Your assignment =
Report each line below that carries the word "hydrogen".

Provided records =
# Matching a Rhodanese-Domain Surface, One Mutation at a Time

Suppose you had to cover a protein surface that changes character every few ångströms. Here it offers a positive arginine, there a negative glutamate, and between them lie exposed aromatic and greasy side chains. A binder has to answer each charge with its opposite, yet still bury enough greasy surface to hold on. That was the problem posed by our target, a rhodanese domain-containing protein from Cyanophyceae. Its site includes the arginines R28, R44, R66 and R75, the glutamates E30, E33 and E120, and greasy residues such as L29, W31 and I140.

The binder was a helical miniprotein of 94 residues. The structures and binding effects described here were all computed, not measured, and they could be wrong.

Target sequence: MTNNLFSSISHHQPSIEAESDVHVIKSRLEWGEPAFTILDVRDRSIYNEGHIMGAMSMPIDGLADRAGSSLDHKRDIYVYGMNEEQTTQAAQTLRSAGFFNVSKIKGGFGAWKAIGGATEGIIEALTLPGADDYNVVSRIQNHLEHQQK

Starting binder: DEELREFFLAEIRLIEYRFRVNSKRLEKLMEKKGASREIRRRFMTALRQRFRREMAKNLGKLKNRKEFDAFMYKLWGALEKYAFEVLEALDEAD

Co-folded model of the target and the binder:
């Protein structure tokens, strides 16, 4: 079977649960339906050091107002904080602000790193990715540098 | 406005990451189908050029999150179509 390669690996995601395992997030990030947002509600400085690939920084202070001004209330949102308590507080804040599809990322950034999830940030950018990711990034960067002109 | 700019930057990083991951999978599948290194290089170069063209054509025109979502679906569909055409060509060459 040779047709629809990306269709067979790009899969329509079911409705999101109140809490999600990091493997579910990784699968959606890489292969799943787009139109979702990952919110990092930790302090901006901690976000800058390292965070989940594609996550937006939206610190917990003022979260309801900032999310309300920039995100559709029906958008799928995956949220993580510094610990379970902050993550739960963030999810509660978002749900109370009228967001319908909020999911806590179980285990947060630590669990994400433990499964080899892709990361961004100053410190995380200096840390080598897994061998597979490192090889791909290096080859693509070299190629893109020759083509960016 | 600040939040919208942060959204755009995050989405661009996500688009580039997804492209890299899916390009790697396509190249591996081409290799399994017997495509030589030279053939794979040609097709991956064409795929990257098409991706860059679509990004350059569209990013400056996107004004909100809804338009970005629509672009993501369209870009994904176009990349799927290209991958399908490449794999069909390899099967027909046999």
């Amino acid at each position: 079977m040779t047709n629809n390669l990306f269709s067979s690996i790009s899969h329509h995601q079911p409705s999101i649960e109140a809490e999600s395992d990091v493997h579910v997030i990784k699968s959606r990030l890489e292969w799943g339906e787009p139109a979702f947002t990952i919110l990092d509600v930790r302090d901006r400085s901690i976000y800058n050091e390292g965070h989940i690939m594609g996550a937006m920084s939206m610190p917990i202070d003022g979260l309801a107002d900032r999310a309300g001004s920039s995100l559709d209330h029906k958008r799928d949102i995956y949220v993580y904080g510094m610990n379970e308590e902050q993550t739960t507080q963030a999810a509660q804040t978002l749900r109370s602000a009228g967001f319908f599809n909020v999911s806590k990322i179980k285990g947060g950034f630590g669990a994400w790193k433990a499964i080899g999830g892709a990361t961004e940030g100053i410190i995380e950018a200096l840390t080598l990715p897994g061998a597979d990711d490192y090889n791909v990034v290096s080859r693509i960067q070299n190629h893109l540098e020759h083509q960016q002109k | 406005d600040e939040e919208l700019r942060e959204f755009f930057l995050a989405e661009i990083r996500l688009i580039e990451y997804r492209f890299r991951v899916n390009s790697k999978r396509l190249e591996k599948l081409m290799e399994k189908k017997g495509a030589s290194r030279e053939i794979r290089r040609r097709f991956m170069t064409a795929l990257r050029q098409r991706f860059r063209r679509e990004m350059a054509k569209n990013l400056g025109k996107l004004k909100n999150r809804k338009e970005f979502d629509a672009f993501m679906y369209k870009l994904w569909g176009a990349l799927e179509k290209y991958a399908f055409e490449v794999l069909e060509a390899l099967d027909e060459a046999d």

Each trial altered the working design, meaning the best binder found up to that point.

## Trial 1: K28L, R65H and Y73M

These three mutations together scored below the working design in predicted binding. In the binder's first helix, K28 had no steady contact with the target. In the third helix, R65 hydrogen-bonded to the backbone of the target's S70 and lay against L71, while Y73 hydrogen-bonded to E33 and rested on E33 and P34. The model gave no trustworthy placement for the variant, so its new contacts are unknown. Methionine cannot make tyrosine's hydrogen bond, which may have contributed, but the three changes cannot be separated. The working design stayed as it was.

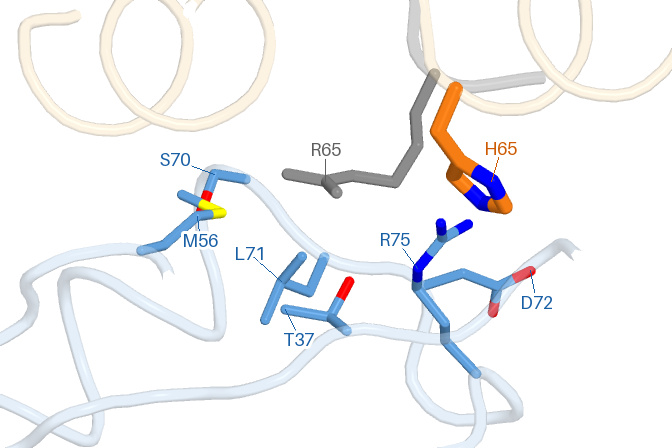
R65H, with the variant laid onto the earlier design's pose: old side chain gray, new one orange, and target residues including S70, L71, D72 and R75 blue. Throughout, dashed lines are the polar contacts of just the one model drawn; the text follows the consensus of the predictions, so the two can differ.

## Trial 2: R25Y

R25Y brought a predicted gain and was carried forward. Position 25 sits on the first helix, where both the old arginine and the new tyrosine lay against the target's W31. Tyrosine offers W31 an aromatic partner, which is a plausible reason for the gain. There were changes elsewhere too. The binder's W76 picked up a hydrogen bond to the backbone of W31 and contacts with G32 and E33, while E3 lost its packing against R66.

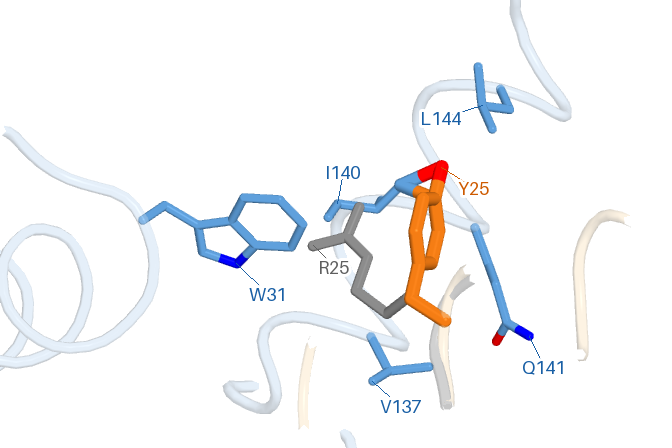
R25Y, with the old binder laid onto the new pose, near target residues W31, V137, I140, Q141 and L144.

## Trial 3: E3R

Your solution =
These three mutations together scored below the working design in predicted binding. In the binder's first helix, K28 had no steady contact with the target. In the third helix, R65 hydrogen-bonded to the backbone of the target's S70 and lay against L71, while Y73 hydrogen-bonded to E33 and rested on E33 and P34. The model gave no trustworthy placement for the variant, so its new contacts are unknown. Methionine cannot make tyrosine's hydrogen bond, which may have contributed, but the three changes cannot be separated. The working design stayed as it was.
R25Y brought a predicted gain and was carried forward. Position 25 sits on the first helix, where both the old arginine and the new tyrosine lay against the target's W31. Tyrosine offers W31 an aromatic partner, which is a plausible reason for the gain. There were changes elsewhere too. The binder's W76 picked up a hydrogen bond to the backbone of W31 and contacts with G32 and E33, while E3 lost its packing against R66.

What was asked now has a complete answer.